--- Input data Enclosed Below ---

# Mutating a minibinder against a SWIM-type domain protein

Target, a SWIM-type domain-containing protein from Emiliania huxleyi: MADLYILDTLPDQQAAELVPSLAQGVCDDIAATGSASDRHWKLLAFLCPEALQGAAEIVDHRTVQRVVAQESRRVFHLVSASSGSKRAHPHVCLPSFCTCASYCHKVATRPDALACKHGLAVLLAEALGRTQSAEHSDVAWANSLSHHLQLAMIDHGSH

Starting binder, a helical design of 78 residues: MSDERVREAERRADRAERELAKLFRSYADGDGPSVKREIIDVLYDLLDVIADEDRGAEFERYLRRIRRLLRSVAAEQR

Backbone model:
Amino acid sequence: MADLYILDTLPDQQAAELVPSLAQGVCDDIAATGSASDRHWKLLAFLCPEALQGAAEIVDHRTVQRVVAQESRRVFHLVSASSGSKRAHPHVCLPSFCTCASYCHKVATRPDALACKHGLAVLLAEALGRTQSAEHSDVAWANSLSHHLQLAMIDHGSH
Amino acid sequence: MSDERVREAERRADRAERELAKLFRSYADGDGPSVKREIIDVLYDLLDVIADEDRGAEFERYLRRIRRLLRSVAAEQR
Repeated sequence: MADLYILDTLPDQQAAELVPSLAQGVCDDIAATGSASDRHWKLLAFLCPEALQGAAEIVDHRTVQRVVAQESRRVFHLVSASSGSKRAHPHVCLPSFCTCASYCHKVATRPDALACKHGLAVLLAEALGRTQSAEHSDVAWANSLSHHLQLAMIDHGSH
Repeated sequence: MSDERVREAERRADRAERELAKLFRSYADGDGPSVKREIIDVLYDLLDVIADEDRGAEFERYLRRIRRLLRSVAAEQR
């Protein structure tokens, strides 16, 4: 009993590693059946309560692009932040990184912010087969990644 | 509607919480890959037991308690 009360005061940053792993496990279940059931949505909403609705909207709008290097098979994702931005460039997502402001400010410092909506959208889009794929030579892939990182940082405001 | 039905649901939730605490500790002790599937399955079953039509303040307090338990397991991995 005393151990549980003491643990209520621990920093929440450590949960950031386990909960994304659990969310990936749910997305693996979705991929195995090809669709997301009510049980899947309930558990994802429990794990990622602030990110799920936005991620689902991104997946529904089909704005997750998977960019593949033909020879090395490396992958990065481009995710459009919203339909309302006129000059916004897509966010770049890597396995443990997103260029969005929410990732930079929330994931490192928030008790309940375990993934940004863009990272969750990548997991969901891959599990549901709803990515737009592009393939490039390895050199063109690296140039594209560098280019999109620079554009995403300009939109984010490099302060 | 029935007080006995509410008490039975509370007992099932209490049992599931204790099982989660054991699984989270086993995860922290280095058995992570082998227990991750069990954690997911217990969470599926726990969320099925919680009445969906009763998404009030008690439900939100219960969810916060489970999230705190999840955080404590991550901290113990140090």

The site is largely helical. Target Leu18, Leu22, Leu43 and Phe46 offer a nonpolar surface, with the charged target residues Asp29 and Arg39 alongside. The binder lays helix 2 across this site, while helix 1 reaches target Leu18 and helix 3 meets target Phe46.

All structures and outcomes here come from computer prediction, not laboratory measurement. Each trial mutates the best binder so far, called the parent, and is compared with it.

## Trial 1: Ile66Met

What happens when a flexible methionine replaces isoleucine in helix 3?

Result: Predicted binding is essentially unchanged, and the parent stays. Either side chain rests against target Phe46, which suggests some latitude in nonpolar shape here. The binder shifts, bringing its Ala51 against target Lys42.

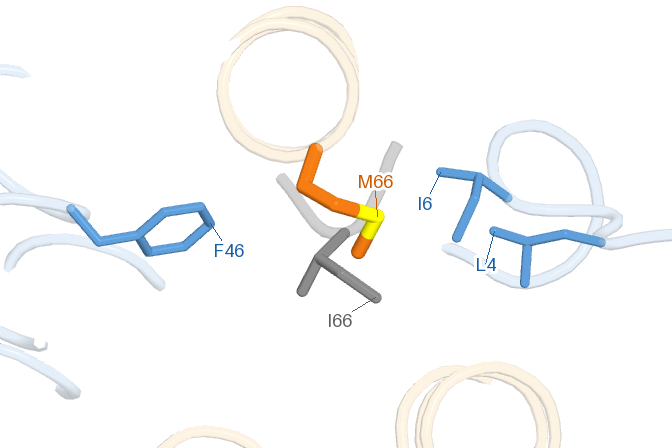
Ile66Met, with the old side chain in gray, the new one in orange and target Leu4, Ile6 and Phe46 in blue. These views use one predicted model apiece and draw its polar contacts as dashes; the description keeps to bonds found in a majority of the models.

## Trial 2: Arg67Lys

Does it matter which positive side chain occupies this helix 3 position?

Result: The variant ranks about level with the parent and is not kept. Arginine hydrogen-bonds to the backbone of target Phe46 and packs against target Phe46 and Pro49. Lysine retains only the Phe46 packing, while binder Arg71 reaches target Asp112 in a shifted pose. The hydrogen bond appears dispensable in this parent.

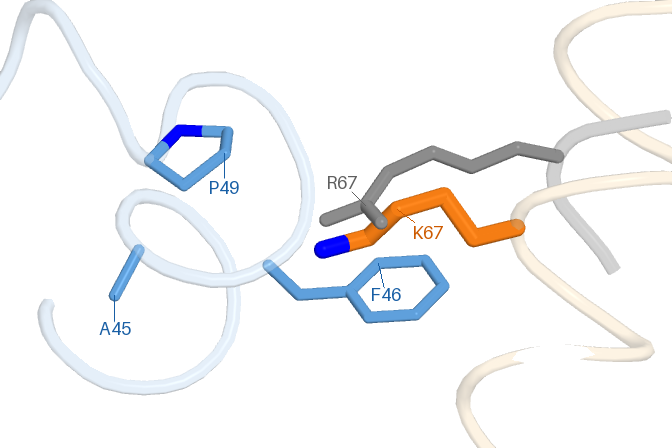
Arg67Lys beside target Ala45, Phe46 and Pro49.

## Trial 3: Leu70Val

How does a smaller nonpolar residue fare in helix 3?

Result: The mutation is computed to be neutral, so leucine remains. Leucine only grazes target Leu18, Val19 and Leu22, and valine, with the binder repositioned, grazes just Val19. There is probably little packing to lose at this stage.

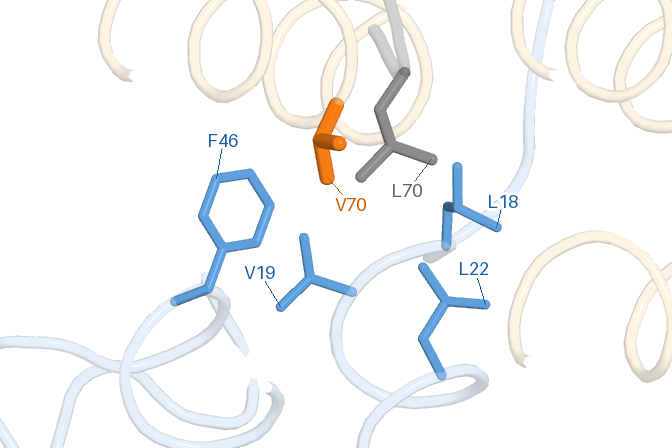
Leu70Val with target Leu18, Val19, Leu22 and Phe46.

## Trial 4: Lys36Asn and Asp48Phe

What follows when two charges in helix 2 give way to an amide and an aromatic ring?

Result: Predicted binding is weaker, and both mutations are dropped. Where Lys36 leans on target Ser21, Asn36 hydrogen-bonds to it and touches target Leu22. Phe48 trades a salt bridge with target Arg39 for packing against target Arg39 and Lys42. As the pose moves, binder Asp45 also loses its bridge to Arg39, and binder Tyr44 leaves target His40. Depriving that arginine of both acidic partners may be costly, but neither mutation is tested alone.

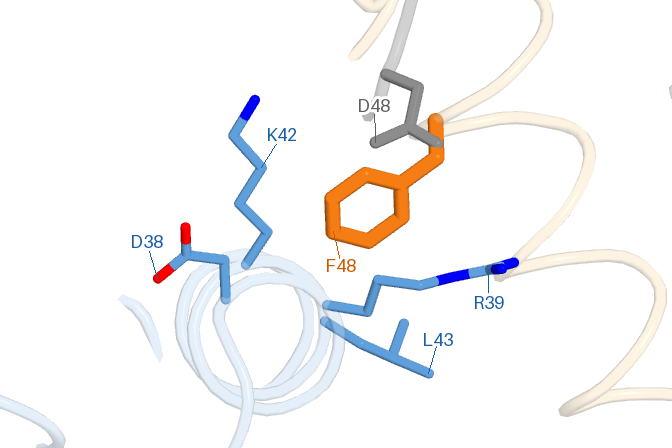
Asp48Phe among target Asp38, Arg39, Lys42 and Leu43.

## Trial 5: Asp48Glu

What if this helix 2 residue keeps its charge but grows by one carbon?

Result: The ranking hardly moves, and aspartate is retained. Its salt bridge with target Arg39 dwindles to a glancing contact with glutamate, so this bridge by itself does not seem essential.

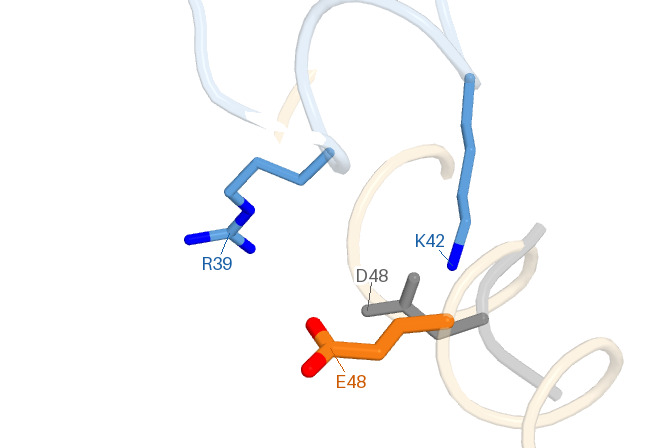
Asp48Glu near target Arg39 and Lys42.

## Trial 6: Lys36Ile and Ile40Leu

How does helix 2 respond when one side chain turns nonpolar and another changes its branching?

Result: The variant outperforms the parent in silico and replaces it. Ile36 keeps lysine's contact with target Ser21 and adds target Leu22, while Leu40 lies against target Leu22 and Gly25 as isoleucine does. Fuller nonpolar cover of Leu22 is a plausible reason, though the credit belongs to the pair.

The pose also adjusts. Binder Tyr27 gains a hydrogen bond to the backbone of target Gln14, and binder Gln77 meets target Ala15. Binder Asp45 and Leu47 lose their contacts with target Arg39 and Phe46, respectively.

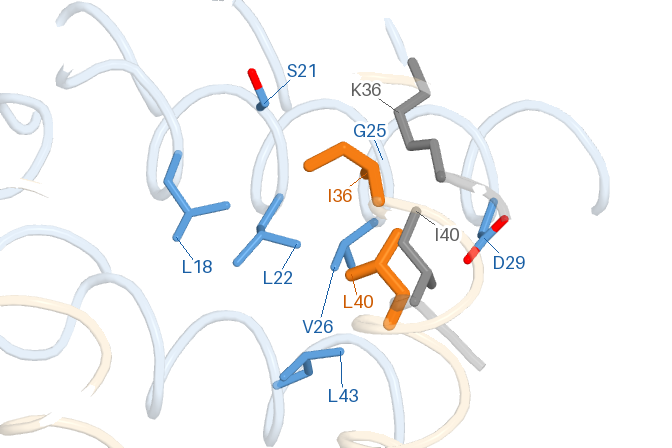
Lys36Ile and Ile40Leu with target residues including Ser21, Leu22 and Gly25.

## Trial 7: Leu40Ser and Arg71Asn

--- End of Enclosed Input data ---

Task statement
Collect from the data above every line that includes "isoleucine".

Written answer
What happens when a flexible methionine replaces isoleucine in helix 3?
Result: The variant outperforms the parent in silico and replaces it. Ile36 keeps lysine's contact with target Ser21 and adds target Leu22, while Leu40 lies against target Leu22 and Gly25 as isoleucine does. Fuller nonpolar cover of Leu22 is a plausible reason, though the credit belongs to the pair.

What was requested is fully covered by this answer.